EVOLVABILITY IN SERVICE ORIENTED SYSTEMS
Anca Daniela Ionita
University “Politehnica” of Bucharest, Splaiul Independentei 313, 060042, Bucharest, Romania
Marin Litoiu
York University, 4700 Keele Street, Toronto, Canada
Keywords: Software Maintenance, Service Oriented Architecture, Cloud Computing, Performance Engineering.
Abstract: The paper investigates the evolution and maintenance of service oriented systems deployed in SOA and
cloud infrastructures. It analyzes the challenges entailed by the frequent modifications of business
environments, discussing their causes, grasping the evolution points in service architectures, studying
classifications of human actors involved across the whole life cycle, as well as pointing out possible risks
and difficulties encountered in the process of change. Based on the lessons learned in our study, four pillars
for improving service evolvability are identified: orientation towards the users, increasing the level of
abstraction, supporting automation and enabling adaptivity through feedback loops.
1 INTRODUCTION
The evolution of software conforming to a service
model is triggered by frequent changes in the
environment and the users’ expectations. Shortening
the maintenance life cycle and decreasing its costs
are essential for improving the efficiency of service
oriented systems. Maintenance efforts may generally
be reduced by decomposing the system into small
parts (Kafura, 1987). However, the subsequent
composition of parts – in our case services – is also
subject to change and it is difficult to evaluate its
maintenance costs and to define metrics suitable for
the high degree of distribution.
Service Oriented Architecture (SOA) allows a
system to respond easily to new requirements and to
assimilate new business services and new service
providers, while the business is developing. Services
may be created for processing data, streamlining and
reusing functionality incorporated in legacy systems
(Sommerville, 2006), integrating activities
performed by multiple business partners (Ionita,
2008). The architectures support a wide distribution
of the deployed software artefacts; agility and
extensibility are increased with the use of services
discovered at runtime, sometimes on the basis of
semantic technologies (Stojanovic 2006).
SOA is meant to reduce the maintenance efforts
and to prevent future problems (Lientz, 1980)

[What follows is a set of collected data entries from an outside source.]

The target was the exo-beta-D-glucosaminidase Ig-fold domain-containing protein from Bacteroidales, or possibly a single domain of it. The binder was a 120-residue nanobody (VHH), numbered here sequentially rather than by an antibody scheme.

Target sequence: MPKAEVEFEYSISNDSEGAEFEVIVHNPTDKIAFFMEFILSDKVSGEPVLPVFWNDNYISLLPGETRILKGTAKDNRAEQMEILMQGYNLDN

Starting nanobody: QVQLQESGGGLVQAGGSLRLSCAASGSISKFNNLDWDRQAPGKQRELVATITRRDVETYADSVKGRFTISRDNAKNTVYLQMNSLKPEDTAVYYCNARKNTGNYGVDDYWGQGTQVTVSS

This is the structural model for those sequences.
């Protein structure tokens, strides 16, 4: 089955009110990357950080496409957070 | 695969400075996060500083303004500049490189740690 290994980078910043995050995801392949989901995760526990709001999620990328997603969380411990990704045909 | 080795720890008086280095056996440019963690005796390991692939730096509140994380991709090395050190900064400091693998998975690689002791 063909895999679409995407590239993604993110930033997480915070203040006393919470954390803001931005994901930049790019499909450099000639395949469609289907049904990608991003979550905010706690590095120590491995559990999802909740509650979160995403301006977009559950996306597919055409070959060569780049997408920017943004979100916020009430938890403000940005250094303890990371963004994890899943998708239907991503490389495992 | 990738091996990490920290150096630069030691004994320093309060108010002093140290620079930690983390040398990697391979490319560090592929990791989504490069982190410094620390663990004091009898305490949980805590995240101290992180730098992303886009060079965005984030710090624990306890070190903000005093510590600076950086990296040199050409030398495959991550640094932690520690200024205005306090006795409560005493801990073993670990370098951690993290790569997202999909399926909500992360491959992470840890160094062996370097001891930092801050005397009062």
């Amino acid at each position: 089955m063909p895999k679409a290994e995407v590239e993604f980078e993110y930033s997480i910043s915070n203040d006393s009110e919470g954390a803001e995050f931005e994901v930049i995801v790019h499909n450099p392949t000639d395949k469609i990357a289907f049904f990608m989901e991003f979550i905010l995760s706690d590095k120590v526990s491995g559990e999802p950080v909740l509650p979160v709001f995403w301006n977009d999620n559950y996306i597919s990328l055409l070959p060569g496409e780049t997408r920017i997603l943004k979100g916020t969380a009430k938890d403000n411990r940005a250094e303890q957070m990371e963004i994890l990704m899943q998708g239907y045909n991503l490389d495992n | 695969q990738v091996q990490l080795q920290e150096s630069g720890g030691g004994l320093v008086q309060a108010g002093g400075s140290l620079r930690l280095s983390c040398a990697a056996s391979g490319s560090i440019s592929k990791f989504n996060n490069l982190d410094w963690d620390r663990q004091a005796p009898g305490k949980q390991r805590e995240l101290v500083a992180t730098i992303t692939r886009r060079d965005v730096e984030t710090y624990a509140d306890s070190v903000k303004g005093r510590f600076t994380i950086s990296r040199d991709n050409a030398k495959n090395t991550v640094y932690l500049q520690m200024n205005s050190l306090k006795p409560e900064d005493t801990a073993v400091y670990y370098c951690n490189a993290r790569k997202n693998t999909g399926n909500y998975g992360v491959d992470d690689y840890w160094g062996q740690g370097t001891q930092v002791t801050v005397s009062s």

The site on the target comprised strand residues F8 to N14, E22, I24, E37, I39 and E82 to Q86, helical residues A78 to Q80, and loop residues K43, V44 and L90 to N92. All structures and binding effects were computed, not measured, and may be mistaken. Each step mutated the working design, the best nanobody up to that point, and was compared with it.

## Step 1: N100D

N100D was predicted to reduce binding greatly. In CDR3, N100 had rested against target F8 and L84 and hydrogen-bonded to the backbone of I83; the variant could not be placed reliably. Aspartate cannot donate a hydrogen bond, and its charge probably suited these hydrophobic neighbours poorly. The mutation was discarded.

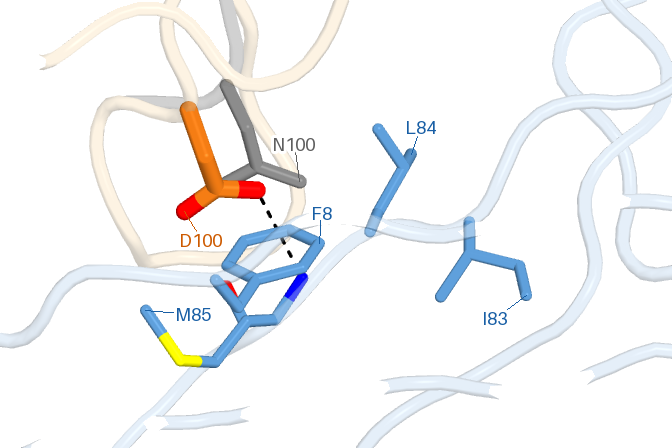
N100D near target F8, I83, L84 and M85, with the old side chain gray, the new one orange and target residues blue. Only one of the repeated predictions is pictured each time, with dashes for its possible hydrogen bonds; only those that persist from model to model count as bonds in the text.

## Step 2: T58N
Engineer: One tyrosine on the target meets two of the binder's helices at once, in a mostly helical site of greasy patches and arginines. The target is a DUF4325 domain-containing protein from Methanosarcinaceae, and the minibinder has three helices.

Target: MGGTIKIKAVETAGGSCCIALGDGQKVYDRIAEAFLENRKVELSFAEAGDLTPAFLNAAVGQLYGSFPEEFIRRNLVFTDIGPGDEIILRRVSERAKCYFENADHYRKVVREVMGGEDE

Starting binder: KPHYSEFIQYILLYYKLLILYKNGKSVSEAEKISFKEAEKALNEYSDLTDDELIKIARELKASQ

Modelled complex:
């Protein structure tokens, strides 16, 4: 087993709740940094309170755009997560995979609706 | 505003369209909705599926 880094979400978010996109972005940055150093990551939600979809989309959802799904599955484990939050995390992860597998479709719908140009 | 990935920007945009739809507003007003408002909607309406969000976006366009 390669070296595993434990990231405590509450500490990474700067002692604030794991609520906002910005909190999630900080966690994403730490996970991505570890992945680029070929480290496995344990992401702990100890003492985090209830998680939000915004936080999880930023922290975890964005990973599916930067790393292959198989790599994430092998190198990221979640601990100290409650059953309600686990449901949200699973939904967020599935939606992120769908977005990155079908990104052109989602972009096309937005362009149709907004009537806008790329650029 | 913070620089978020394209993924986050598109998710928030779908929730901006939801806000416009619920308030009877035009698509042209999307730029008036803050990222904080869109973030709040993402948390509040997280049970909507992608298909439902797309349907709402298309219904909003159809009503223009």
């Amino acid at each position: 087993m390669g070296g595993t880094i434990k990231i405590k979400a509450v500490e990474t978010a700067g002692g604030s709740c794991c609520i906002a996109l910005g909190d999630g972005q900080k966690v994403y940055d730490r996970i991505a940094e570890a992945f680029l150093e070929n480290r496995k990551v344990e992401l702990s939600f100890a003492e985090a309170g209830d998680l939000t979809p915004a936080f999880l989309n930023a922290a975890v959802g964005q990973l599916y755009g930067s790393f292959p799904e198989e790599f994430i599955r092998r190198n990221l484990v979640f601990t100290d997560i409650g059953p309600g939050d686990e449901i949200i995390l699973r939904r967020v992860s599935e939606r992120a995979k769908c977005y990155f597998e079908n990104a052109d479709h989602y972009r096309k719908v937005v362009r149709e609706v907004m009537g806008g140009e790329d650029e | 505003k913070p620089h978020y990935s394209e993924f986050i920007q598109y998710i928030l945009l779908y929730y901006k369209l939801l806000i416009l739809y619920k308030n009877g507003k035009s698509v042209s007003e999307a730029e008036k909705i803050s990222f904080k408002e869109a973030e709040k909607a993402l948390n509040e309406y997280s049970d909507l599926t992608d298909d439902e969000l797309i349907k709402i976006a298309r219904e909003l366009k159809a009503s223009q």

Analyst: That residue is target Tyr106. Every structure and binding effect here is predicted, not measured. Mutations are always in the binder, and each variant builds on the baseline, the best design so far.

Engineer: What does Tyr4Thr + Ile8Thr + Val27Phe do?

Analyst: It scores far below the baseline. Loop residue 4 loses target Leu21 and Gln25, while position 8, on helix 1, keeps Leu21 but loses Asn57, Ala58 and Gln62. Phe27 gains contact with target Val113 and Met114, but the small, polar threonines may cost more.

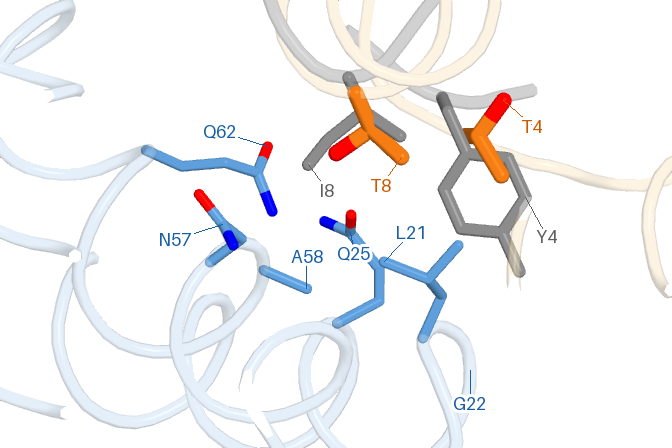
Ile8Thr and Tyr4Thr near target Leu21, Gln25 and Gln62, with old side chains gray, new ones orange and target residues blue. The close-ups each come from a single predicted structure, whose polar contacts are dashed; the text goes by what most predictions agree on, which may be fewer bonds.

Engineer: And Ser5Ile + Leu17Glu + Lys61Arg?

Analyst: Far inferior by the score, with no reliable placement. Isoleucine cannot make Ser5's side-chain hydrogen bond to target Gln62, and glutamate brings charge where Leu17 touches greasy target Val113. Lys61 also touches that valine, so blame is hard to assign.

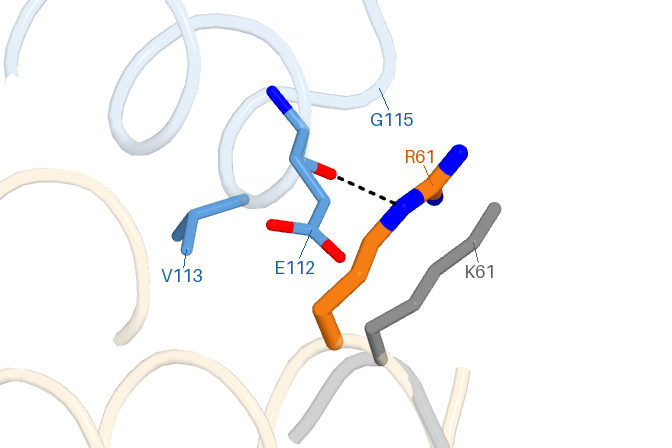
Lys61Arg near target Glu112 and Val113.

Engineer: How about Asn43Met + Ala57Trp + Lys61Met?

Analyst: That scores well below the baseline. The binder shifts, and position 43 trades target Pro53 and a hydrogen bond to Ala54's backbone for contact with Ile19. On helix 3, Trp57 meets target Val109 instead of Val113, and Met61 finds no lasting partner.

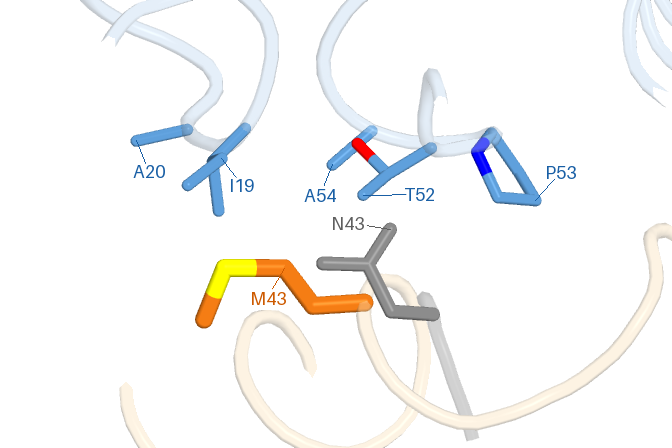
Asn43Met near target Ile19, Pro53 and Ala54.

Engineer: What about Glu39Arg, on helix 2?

through the decoupling implied by the composition
of reusable and replaceable services; however,
supplementary efforts are transferred to developing
infrastructures capable to simplify the addition of
new functionality, by publishing new services and
orchestrating processes. SOA delegates a part of the
concerns related to the necessity of change towards
services supplied by external providers, for
preserving the integrity of the architecture.
Similarly, cloud computing is emerging as a new
computational model, where software is hosted, run
and administered in large web data centers and
provided as a service. Users of cloud services are
exonerated from software licensing, installation, and
maintenance, necessary if the programs are executed
on their own computers. The long held dream of
providing computing as a utility has been made
easier by two emerging technologies: virtualization
and software as a service (SaaS). Virtualization is a
process that substitutes a physical resource by many
logical (virtual) resources. SaaS is the delivery of
software functionality seamlessly, over the Internet,
instead of installing it on a local machine.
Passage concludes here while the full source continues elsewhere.